I posted a similar "concern" on the RDA list (since RDA does the same thing) and got an answer that has since been retracted. I think the whole issue of what has to be tied to the FRBR entities and what can be used where needed is wide open and not at all well understood. The big issue is: how do we work this out, since the FRBR committees and the RDA committee work behind closed doors.

As far as RDA is concerned, every entity is specifically tied to a single FRBR entity. This has some interesting advantages, because it means that you can take a statement out of context without losing meaning. (I think I need to write something more extensive about this...). So there is a property called "Title of the Work", which means title of the work wherever it appears, and does not depend on being in a structure that looks like:

Work
Title of Work
/Work

and is distinguished from "Title Proper" because the latter is solely used for the title of the Manifestation.

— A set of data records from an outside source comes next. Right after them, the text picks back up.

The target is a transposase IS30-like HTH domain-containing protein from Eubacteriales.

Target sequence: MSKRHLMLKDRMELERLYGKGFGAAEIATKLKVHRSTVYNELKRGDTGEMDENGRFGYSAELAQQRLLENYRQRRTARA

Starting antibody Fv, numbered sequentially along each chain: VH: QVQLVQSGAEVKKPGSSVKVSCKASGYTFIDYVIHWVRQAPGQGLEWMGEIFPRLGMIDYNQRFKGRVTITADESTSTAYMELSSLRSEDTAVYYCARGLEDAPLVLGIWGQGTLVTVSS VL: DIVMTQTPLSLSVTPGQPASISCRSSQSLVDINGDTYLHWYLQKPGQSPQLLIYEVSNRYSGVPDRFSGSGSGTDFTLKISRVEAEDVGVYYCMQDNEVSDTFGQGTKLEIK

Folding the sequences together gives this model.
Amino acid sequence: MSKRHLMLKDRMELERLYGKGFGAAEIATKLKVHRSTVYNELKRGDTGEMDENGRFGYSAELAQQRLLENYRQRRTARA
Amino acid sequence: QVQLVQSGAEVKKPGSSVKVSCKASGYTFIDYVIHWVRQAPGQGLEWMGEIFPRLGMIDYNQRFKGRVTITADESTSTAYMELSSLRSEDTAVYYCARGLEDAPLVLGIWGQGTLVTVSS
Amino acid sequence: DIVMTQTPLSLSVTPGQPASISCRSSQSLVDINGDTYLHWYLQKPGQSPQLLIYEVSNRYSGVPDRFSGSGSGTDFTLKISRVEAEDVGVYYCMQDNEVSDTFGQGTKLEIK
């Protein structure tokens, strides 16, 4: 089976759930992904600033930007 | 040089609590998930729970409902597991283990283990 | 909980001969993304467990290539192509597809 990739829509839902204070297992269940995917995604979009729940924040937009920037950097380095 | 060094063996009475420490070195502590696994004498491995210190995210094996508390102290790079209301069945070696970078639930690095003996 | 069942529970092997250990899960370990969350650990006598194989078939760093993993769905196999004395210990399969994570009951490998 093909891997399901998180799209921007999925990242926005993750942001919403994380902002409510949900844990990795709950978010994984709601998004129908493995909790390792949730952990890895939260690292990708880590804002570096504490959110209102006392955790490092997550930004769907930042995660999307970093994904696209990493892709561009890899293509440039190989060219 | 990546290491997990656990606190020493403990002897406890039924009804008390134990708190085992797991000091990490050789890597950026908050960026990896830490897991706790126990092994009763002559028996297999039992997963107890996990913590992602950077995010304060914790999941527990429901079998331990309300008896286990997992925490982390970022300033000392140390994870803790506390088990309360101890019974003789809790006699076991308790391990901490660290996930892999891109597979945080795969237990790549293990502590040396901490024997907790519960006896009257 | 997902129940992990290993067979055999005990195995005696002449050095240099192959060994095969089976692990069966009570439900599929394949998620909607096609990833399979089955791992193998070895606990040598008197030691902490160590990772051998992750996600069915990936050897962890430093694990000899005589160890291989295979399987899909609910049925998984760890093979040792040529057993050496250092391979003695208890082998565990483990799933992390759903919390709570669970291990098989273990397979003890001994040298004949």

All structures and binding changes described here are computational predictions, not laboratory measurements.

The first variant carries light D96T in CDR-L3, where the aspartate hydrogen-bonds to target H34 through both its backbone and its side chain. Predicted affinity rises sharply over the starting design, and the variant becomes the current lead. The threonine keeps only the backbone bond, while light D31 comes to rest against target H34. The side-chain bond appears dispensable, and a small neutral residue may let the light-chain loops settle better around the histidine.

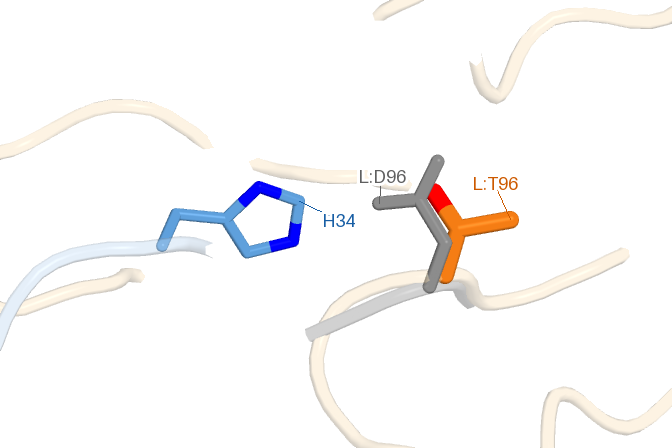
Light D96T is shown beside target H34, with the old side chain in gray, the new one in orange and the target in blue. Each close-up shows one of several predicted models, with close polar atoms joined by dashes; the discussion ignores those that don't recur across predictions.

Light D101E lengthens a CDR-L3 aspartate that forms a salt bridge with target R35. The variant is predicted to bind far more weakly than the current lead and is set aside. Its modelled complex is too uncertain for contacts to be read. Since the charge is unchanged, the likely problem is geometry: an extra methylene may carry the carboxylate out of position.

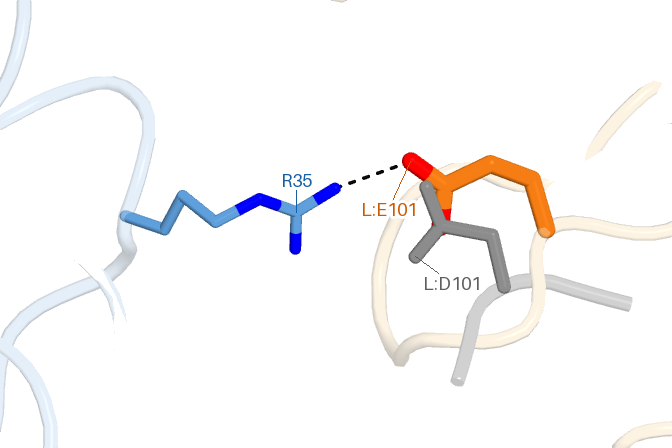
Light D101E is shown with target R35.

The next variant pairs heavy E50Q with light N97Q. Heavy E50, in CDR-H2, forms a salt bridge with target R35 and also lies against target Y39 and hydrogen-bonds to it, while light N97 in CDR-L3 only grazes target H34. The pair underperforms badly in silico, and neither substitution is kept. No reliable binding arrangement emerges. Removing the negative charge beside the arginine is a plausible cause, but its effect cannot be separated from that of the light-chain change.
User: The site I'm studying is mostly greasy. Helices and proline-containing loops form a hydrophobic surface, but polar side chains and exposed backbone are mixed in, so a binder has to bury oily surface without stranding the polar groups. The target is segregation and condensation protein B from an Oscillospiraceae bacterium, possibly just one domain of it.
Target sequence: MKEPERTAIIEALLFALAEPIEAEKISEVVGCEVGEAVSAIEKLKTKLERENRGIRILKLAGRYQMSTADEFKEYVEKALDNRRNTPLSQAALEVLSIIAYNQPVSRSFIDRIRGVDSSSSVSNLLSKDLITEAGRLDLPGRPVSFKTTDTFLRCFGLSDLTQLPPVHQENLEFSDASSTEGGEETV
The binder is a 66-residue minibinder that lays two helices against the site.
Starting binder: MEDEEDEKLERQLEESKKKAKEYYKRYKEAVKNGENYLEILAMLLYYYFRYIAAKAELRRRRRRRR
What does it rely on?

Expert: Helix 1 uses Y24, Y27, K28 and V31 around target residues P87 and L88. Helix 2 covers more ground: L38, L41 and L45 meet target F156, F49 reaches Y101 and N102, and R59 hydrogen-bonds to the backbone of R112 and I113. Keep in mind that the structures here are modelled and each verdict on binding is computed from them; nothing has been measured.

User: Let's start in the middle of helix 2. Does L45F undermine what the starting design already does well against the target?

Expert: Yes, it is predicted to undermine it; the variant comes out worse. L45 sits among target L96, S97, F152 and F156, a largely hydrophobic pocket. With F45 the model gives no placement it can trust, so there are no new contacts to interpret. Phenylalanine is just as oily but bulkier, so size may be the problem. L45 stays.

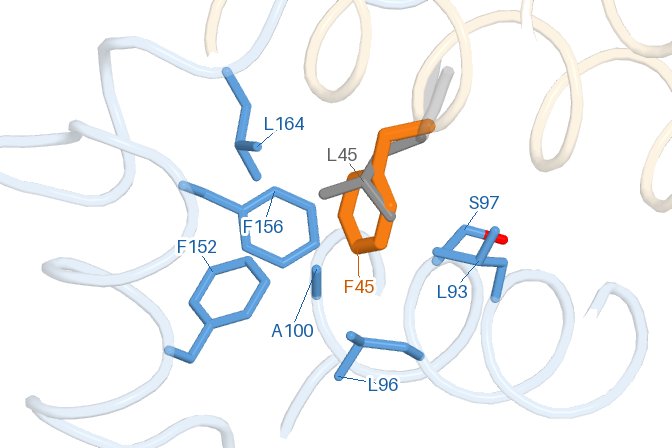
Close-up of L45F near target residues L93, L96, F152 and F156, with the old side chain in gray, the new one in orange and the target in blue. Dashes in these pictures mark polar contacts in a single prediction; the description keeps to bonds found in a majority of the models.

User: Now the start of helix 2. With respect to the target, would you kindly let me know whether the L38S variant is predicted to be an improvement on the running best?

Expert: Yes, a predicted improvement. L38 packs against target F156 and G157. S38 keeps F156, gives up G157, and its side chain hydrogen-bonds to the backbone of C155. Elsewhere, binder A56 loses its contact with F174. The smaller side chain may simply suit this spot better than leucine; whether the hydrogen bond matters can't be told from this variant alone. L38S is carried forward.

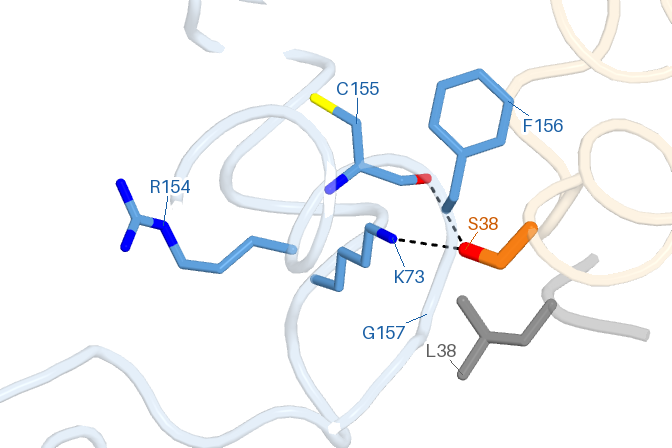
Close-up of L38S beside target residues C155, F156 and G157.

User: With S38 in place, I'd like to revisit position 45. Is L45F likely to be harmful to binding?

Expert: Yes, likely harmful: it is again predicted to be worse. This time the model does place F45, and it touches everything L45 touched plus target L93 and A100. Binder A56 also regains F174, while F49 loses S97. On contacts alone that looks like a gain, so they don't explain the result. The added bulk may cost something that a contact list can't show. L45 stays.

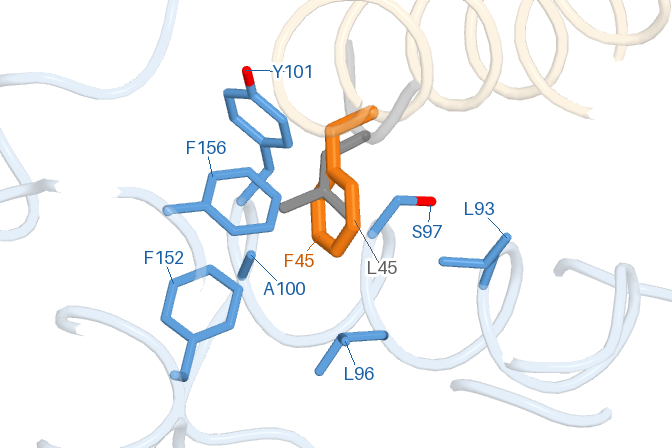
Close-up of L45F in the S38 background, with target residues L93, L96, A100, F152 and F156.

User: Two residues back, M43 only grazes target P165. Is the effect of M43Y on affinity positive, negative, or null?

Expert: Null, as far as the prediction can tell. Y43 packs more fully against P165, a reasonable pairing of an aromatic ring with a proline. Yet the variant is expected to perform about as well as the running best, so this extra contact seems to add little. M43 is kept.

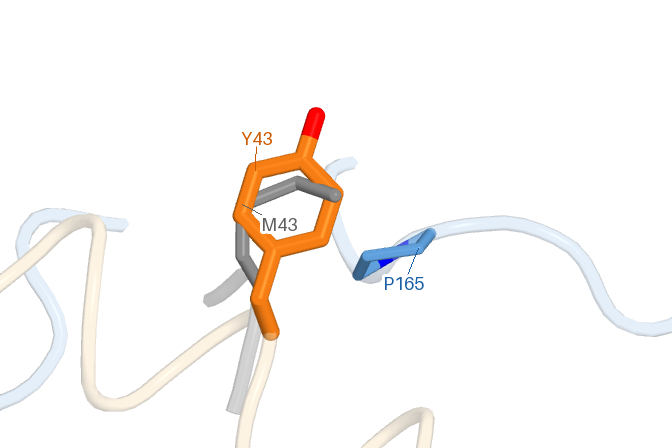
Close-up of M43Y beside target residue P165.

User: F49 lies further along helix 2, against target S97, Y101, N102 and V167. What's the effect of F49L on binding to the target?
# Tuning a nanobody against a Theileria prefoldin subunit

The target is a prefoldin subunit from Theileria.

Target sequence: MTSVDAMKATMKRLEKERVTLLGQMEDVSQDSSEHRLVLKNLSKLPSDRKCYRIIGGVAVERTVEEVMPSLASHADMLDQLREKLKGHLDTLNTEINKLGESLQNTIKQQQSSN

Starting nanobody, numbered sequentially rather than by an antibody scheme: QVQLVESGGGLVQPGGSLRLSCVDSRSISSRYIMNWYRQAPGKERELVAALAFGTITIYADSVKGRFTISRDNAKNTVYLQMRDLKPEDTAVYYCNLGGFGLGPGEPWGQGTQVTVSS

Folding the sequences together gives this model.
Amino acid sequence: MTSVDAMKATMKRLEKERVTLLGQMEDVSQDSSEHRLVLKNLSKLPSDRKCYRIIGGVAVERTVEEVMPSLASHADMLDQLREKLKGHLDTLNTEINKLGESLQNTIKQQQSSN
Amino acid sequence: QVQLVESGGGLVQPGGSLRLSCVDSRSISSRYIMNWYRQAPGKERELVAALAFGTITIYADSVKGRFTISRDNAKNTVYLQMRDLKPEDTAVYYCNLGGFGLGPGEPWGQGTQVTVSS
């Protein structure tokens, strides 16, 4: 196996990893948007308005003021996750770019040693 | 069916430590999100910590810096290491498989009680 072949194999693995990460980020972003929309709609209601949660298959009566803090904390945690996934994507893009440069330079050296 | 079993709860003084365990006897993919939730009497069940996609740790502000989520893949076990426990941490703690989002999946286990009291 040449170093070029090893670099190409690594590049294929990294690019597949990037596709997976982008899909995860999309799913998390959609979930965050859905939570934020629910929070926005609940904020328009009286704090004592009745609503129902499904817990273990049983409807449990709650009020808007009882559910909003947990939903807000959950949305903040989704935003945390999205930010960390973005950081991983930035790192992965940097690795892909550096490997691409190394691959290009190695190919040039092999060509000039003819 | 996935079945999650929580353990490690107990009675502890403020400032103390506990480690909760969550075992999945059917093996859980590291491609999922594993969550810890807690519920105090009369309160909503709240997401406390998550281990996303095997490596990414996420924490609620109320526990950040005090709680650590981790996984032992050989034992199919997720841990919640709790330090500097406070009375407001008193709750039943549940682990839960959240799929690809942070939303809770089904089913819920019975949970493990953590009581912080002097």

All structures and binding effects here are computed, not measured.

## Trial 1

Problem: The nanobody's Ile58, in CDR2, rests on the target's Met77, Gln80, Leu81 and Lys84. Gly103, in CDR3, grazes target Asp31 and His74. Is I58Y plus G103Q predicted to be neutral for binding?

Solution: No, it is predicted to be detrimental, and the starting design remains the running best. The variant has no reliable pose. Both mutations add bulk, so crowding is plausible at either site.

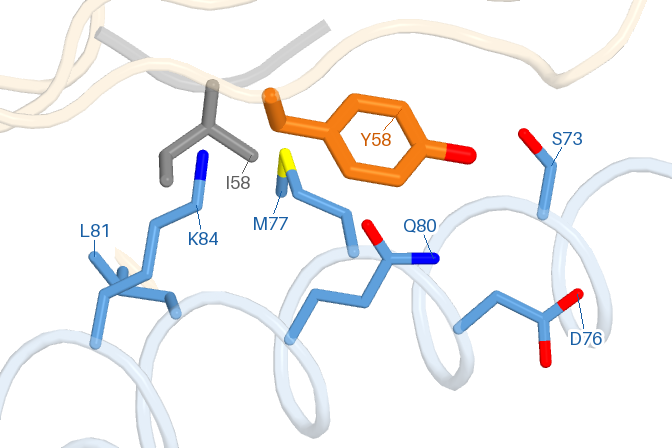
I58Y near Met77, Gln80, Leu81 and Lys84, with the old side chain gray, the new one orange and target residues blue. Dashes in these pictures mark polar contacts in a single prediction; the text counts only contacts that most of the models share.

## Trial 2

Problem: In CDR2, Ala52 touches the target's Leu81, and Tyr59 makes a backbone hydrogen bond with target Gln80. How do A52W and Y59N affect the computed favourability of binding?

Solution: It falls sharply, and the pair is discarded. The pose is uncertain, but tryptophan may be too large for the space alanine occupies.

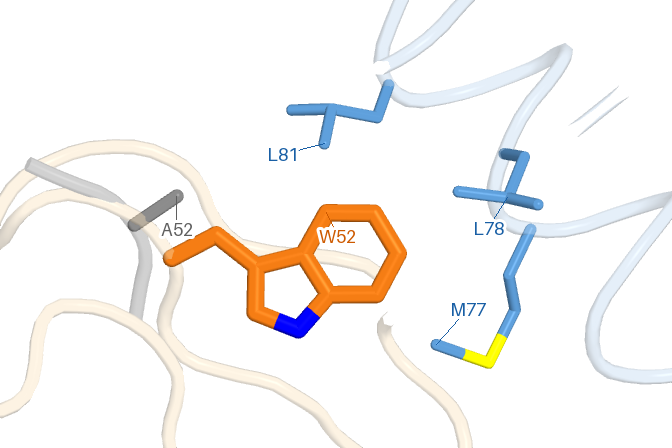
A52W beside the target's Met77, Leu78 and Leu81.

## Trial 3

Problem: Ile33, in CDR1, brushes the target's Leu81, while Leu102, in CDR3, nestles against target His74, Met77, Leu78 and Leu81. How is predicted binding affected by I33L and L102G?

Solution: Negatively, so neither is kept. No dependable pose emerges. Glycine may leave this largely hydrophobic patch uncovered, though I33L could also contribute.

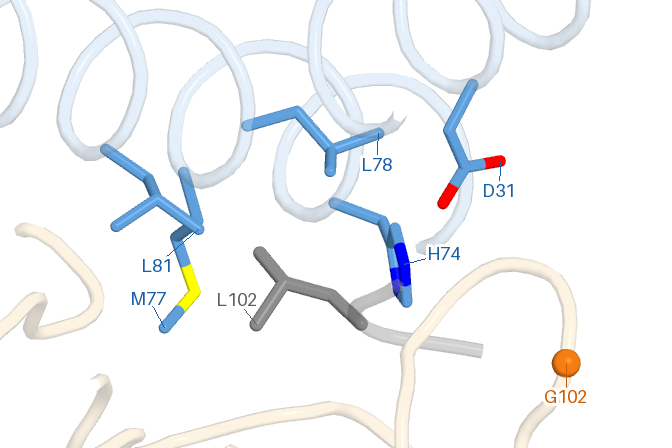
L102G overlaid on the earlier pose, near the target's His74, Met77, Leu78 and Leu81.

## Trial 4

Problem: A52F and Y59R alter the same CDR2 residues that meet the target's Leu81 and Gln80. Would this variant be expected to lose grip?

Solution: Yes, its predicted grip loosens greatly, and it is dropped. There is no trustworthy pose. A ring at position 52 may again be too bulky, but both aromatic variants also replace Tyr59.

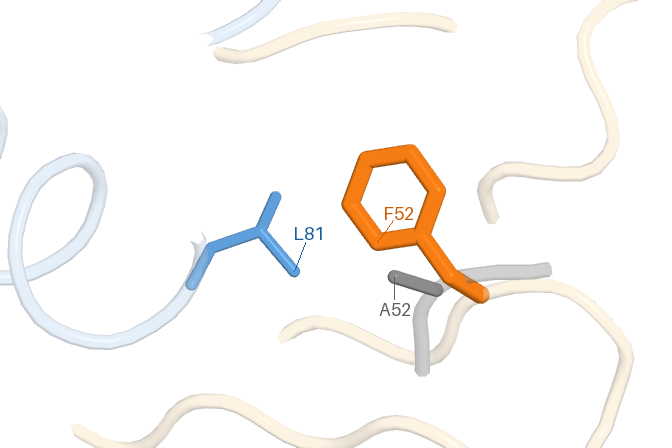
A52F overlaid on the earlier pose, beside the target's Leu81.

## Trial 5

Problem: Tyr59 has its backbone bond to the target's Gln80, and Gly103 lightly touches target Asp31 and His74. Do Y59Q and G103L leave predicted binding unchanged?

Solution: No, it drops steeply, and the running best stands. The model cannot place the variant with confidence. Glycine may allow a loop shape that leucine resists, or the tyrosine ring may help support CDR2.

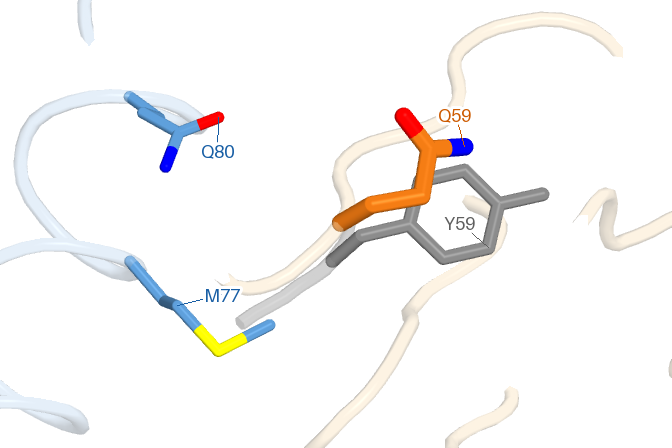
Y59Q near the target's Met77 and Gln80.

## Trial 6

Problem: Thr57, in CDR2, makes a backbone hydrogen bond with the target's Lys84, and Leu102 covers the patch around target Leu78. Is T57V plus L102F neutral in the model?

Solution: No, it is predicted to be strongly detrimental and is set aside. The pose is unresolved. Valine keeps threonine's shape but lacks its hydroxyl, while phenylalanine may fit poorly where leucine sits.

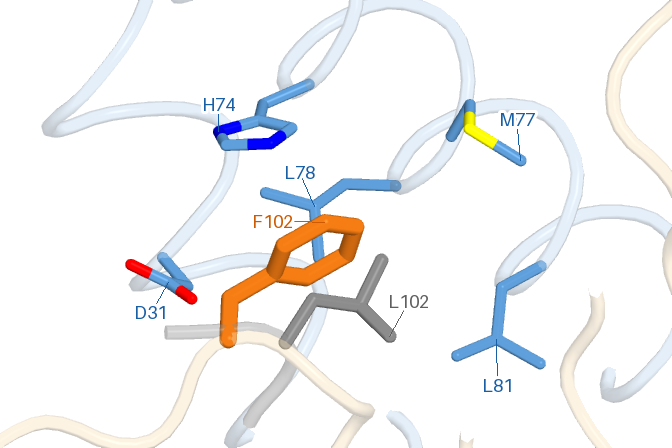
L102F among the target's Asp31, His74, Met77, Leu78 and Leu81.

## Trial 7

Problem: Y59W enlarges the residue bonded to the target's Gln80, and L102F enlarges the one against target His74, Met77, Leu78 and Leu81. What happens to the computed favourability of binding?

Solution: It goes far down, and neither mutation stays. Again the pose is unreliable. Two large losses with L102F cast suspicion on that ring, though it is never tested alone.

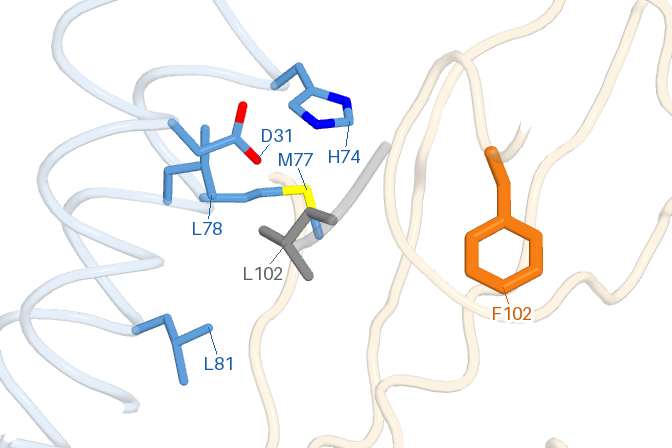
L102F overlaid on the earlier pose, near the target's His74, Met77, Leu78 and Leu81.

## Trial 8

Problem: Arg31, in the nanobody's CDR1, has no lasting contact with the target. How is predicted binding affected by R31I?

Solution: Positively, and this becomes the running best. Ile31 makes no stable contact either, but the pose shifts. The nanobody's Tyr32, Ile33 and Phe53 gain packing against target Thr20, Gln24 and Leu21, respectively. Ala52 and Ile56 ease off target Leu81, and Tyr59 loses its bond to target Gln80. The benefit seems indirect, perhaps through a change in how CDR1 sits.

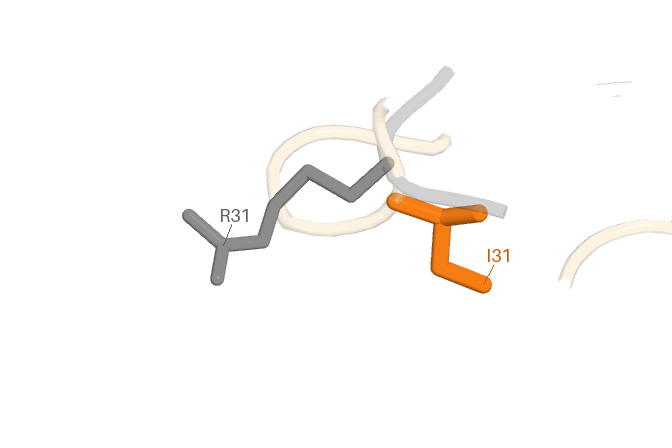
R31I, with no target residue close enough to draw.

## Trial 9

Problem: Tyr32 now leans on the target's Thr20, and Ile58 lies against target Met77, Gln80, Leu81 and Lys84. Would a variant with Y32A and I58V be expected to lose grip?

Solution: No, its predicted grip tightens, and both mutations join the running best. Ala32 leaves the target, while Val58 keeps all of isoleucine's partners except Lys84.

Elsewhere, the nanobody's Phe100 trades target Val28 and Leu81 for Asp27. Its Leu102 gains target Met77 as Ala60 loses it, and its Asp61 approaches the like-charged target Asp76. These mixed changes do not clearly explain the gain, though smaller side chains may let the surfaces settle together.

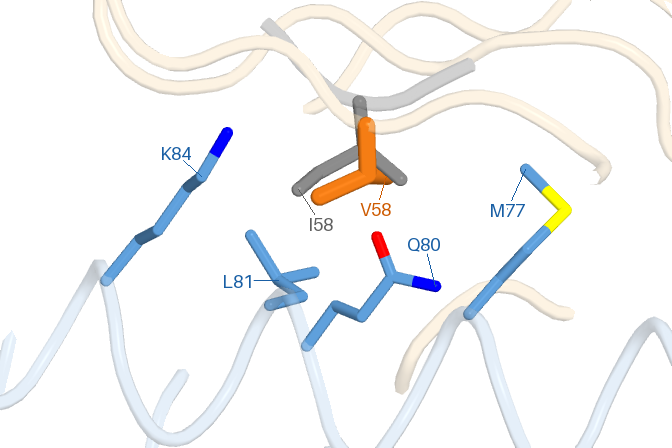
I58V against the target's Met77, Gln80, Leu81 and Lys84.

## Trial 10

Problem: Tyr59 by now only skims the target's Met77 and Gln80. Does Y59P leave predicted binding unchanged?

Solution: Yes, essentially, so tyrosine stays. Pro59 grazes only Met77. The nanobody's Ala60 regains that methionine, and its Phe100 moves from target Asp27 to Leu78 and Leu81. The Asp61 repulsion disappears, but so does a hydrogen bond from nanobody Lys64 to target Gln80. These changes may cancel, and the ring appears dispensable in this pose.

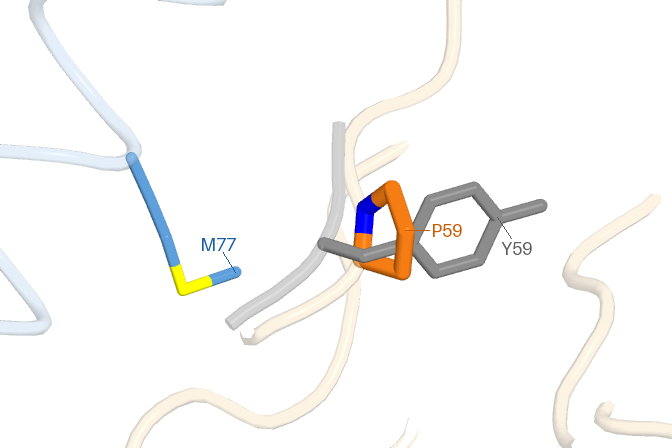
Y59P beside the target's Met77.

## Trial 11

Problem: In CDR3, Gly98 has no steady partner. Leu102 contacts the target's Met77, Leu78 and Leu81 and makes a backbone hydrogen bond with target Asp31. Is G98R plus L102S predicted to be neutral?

The obvious disadvantage is that there are hundreds and hundreds of properties, so interacting with the non-library community will have to use a different vocabulary, since no one else will be wedded to FRBR and this level of detail.

jm said...

I'll have to think more about whether I'm being unreasonable here, but my first reaction is a combination of 'ew' and 'huh?' When would anyone care about a predicate, by itself, out of context? And if it's *in* context (i.e., part of an RDF triple), then you look at the subject and query what class of entity it is and you're done. That's the 'huh?' part. The 'ew' part is using a predicate to imply class membership on the part of a subject. Ugly in the extreme.

Karen Coyle said...

jm -

I totally agree as far as the predicates go. (I was referring to the subjects and objects above.) I see lots of problems with those, not the least of which that it isn't clear to me when you have something like

is subject (manifestation) of

whether manifestation refers to the subject or the object of the predicate. And either way, you've got a redundancy here since the predicate relates a manifestation to ... something. I find the whole thing to be a mess, and would like to see some concerted discussion, since I doubt that it is usable in this form.